I see myself in Boskostudio. Locked in an interior world, I seek meaning in the sensual, in poetry, in spirituality, in drugs, in not taking drugs. As a teenager dipping into culture, I, too, passionately read and listened to all the authors and musicians quoted in Boskostudio, from T. S. Eliot and Allen Ginsberg to Jean Genet and Patti Smith. Many of them proposed that however grim this world might seem, it could be revolutionized for the better. I later turned to books laced with sinister sarcasm, by Michel Houllebecq and Brett Easton Ellis, and played on repeat songs like Leonard Cohen’s “Everybody Knows” that outline the failure, betrayal, and anguish of those hopes. Only in punk, poetry, art, and sundry subcultures did the defeat not feel total: Even if we could not save the world, we could maybe save each other. And perhaps that is enough. But that luscious escape into voluptuary seclusion always beckons. Huysmans’s garden of poisonous flowers, exquisite library, gallery of favorite paintings more hallucinatory than real, and collection of perfumes fetid, floral, and intoxicating constitute one such closed universe, and Boskostudio another; both were designed for personal pleasure and eventual destruction. If the world is doomed, what is the difference between the decadent’s retreat into sensuality and the ascetic’s rejection of the flesh?
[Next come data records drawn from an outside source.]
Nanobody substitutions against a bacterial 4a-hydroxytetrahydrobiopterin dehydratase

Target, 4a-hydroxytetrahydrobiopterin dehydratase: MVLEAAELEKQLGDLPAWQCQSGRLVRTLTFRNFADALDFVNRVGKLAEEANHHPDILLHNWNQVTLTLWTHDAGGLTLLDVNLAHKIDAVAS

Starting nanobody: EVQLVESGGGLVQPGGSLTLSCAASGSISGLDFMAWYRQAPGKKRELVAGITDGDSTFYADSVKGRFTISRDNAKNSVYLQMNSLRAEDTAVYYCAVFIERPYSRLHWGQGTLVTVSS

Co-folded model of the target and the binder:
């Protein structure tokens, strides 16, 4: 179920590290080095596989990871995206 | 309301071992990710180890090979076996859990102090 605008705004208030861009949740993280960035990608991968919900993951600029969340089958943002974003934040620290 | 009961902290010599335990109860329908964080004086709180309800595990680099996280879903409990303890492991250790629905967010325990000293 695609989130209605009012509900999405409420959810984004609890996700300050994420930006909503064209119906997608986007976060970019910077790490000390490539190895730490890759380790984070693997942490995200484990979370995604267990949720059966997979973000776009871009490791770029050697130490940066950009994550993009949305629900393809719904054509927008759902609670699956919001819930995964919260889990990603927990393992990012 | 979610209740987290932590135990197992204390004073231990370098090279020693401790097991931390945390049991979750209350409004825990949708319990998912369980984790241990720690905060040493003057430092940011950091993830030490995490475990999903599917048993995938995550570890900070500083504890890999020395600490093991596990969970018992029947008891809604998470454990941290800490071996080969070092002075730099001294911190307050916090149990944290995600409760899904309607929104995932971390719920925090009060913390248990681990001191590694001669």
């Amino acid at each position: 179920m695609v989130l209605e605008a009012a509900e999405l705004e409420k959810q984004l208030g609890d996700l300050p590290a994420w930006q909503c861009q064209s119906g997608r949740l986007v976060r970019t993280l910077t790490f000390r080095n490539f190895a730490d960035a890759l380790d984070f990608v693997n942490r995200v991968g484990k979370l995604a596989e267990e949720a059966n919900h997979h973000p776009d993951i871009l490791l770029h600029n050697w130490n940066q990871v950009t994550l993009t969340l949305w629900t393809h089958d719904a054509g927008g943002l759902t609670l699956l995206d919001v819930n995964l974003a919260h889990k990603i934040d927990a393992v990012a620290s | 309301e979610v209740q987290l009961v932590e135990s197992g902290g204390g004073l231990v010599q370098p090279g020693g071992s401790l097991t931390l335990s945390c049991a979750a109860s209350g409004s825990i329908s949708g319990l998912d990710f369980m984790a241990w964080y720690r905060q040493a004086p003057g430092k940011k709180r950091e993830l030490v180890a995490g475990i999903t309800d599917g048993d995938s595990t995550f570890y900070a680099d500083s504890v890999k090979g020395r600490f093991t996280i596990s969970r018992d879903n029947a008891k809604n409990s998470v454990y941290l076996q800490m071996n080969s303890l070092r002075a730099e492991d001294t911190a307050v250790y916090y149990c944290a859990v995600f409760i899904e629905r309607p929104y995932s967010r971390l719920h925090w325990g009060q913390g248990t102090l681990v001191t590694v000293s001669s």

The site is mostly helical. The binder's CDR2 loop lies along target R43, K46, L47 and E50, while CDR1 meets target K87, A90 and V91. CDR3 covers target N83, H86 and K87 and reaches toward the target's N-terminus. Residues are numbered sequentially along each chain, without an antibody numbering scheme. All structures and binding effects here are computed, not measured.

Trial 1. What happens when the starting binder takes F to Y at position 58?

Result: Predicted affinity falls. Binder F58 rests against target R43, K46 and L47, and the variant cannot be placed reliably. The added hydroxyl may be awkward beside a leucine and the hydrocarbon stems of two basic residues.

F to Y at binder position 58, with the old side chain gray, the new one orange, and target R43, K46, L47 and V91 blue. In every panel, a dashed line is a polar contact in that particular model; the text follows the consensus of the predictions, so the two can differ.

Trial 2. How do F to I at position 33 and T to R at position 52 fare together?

Throughout the section of Boskostudio included in “Psycho Salon” were meditations on mortality excerpted from Eliot’s 1936–42 masterpiece The Four Quartets and printed on the trapezoidal bases of a trio of sculptures titled Hare Krishna Lamps, 1997, as well as on the base of a dancing Shiva (One Day at a Time, ca. 1996–97). (Eliot’s third quartet invokes Krishna’s teachings.) The poet’s verses could be interpreted as an elegy for those sailors who, knowing it might be their end, set out to sea, and for their loved ones who might never see them return—a faded rose, a regret of the future. “People change, and smile: but the agony abides,” wrote Eliot. The line is printed beneath the figure of Shiva next to the slogan of the twelve-step recovery program Alcoholics Anonymous: “One Day at a Time.” The main theme of The Four Quartets is time; in its finale, Eliot folds the end into a beginning: “And all shall be well and / All manner of thing shall be well / When the tongues of flame are in-folded / Into the crowned knot of fire / And the fire and the rose are one.” Boskovich painted this stanza above his fireplace, its final line ending behind the wrought-iron screen. Both poet and artist point to a cycle of eternal return. All things are recovered in time.
“John Boskovich” runs March 6 – April 19 at David Lewis Gallery in New York.
Andrew Berardini is a writer in Los Angeles. He co-curated the Estonian Pavilion at the 2019 Venice Biennale.